The data →
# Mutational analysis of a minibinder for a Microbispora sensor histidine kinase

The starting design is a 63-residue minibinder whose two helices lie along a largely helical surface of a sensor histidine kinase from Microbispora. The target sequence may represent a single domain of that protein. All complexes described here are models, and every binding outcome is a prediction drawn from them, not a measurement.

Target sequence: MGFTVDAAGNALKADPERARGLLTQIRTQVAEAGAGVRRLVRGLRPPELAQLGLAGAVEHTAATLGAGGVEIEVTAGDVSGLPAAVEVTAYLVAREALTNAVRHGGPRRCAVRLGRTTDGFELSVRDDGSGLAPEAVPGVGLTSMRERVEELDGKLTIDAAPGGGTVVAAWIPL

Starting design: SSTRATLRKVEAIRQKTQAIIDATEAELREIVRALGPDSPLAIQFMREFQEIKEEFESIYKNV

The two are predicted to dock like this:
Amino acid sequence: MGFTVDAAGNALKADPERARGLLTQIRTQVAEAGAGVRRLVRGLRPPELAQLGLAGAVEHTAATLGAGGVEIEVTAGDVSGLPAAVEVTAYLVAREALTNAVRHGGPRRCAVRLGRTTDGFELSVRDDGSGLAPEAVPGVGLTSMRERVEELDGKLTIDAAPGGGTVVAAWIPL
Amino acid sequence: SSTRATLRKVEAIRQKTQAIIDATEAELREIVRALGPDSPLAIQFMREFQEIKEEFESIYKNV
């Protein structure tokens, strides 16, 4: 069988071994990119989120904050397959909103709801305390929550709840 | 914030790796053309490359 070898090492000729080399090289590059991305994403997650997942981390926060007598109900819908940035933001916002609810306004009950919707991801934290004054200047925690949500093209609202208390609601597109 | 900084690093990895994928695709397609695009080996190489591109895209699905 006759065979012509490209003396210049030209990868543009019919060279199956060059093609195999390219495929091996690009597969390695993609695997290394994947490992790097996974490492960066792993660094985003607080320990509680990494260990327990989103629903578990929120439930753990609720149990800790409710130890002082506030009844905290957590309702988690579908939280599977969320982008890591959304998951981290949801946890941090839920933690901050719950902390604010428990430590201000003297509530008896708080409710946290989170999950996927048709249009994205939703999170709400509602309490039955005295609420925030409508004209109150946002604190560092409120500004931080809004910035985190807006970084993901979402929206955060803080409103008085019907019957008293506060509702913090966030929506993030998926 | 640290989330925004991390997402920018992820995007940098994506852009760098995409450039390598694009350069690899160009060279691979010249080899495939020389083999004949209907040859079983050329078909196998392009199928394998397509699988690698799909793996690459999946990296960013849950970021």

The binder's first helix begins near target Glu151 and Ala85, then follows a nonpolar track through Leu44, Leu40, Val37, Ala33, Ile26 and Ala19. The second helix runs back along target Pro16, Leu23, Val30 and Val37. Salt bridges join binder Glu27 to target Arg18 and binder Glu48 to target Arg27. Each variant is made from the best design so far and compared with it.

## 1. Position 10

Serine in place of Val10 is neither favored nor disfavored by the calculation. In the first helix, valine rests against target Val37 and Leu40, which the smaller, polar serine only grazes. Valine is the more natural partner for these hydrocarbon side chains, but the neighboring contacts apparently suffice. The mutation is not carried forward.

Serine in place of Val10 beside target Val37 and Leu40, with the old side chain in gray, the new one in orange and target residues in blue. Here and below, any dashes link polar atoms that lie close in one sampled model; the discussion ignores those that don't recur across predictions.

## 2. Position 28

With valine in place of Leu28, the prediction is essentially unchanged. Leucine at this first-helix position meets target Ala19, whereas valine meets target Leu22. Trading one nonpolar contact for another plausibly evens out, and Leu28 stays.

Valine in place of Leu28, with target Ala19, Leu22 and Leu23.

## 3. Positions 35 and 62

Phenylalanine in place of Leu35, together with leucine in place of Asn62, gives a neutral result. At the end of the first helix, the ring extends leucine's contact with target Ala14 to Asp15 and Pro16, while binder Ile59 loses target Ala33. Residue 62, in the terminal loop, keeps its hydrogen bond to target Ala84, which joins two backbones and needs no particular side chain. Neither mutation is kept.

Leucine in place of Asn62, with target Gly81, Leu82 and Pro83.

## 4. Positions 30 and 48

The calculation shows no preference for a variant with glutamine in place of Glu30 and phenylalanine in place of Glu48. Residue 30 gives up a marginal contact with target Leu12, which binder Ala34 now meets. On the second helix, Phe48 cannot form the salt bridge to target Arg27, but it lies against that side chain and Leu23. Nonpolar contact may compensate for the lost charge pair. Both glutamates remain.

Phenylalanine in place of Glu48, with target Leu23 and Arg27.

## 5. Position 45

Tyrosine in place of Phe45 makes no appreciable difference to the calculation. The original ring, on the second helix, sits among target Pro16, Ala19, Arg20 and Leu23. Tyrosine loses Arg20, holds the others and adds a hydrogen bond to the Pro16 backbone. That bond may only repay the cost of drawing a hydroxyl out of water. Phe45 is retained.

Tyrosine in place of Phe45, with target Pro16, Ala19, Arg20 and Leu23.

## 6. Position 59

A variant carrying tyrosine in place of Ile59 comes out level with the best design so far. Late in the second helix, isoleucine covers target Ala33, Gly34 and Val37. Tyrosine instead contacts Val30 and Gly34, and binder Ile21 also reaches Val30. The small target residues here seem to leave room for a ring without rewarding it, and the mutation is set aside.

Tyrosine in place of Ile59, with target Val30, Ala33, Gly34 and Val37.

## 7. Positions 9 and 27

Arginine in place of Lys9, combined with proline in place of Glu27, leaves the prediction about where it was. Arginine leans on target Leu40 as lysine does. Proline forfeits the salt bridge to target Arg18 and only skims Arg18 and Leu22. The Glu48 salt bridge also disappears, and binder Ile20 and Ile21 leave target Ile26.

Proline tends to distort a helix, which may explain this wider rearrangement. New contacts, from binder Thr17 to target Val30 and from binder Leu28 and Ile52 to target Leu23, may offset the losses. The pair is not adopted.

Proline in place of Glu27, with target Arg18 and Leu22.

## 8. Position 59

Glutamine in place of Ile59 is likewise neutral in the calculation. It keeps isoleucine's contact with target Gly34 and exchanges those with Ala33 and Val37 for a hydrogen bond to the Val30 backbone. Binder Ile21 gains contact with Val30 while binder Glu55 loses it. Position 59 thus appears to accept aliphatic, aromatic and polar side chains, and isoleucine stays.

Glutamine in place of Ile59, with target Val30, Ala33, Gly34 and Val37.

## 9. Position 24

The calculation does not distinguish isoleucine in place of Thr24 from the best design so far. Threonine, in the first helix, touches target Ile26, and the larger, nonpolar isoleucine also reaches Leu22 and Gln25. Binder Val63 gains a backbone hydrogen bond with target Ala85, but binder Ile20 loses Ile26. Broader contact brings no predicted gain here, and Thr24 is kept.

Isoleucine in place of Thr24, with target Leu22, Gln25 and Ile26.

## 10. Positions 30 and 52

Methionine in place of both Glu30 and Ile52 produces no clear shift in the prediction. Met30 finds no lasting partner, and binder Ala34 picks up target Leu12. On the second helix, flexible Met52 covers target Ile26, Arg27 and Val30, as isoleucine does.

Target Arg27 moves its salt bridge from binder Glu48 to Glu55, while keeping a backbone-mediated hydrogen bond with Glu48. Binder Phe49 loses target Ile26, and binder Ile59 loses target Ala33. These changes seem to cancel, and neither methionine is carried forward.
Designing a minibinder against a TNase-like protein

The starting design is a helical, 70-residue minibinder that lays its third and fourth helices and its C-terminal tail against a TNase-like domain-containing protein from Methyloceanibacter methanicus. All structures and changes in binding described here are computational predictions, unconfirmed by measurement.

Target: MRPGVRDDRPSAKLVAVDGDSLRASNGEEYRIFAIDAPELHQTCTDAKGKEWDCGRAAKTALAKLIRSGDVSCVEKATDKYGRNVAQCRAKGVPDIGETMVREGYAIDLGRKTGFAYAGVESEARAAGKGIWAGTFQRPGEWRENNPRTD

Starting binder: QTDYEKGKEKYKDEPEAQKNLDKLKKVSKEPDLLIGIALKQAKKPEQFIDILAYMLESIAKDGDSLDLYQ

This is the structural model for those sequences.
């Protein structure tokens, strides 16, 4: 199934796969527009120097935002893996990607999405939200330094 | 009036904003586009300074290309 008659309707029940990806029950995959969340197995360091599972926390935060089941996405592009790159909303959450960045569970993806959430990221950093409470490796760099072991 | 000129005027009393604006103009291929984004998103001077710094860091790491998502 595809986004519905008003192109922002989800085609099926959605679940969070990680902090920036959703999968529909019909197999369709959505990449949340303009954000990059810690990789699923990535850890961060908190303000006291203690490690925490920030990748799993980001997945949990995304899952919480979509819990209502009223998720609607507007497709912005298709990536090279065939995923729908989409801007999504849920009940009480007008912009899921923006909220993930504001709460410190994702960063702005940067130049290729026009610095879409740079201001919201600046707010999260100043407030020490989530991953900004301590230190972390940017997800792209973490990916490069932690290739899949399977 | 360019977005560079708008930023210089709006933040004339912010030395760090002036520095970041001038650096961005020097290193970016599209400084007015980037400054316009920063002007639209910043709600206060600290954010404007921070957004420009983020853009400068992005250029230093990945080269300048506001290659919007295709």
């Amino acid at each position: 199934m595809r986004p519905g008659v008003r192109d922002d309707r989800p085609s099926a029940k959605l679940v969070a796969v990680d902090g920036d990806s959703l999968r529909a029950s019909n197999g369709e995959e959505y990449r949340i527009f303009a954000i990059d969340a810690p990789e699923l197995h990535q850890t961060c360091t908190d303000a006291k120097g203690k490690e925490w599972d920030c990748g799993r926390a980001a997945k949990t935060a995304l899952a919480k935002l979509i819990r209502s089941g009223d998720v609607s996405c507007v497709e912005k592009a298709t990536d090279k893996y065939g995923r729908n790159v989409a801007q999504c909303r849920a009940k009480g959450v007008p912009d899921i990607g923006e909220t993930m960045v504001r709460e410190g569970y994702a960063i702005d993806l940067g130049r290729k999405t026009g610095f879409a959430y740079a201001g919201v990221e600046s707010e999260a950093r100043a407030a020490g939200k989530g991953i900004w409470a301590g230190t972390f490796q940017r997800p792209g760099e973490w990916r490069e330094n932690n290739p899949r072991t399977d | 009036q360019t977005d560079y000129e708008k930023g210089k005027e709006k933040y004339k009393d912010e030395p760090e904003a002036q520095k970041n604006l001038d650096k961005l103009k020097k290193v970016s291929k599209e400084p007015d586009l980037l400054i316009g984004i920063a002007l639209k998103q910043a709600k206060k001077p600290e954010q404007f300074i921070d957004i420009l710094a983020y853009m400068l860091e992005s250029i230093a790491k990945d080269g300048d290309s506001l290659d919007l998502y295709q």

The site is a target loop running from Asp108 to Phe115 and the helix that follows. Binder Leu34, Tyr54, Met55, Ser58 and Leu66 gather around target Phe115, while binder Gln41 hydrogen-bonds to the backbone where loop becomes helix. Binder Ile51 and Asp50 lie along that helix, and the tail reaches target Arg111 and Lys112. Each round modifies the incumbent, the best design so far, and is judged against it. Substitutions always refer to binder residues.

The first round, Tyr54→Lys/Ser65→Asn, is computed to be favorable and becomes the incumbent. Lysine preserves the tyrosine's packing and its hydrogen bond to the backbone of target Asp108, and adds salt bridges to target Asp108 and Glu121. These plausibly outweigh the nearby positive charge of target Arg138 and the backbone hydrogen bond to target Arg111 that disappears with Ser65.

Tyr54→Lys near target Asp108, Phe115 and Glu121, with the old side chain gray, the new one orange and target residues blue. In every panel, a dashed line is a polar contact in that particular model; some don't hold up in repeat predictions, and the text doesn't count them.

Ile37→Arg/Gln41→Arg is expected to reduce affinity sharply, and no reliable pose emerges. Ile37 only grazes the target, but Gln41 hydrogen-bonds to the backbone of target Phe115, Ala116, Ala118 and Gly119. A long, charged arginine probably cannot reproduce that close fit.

Your goal → Extract from the records above the lines from the one containing "Isoleucine in place of Thr24, with" to the one containing "Designing a minibinder", both lines included, exactly as they appear and with nothing else.

Reply →
Isoleucine in place of Thr24, with target Leu22, Gln25 and Ile26.

## 10. Positions 30 and 52

Methionine in place of both Glu30 and Ile52 produces no clear shift in the prediction. Met30 finds no lasting partner, and binder Ala34 picks up target Leu12. On the second helix, flexible Met52 covers target Ile26, Arg27 and Val30, as isoleucine does.

Target Arg27 moves its salt bridge from binder Glu48 to Glu55, while keeping a backbone-mediated hydrogen bond with Glu48. Binder Phe49 loses target Ile26, and binder Ile59 loses target Ala33. These changes seem to cancel, and neither methionine is carried forward.
Designing a minibinder against a TNase-like protein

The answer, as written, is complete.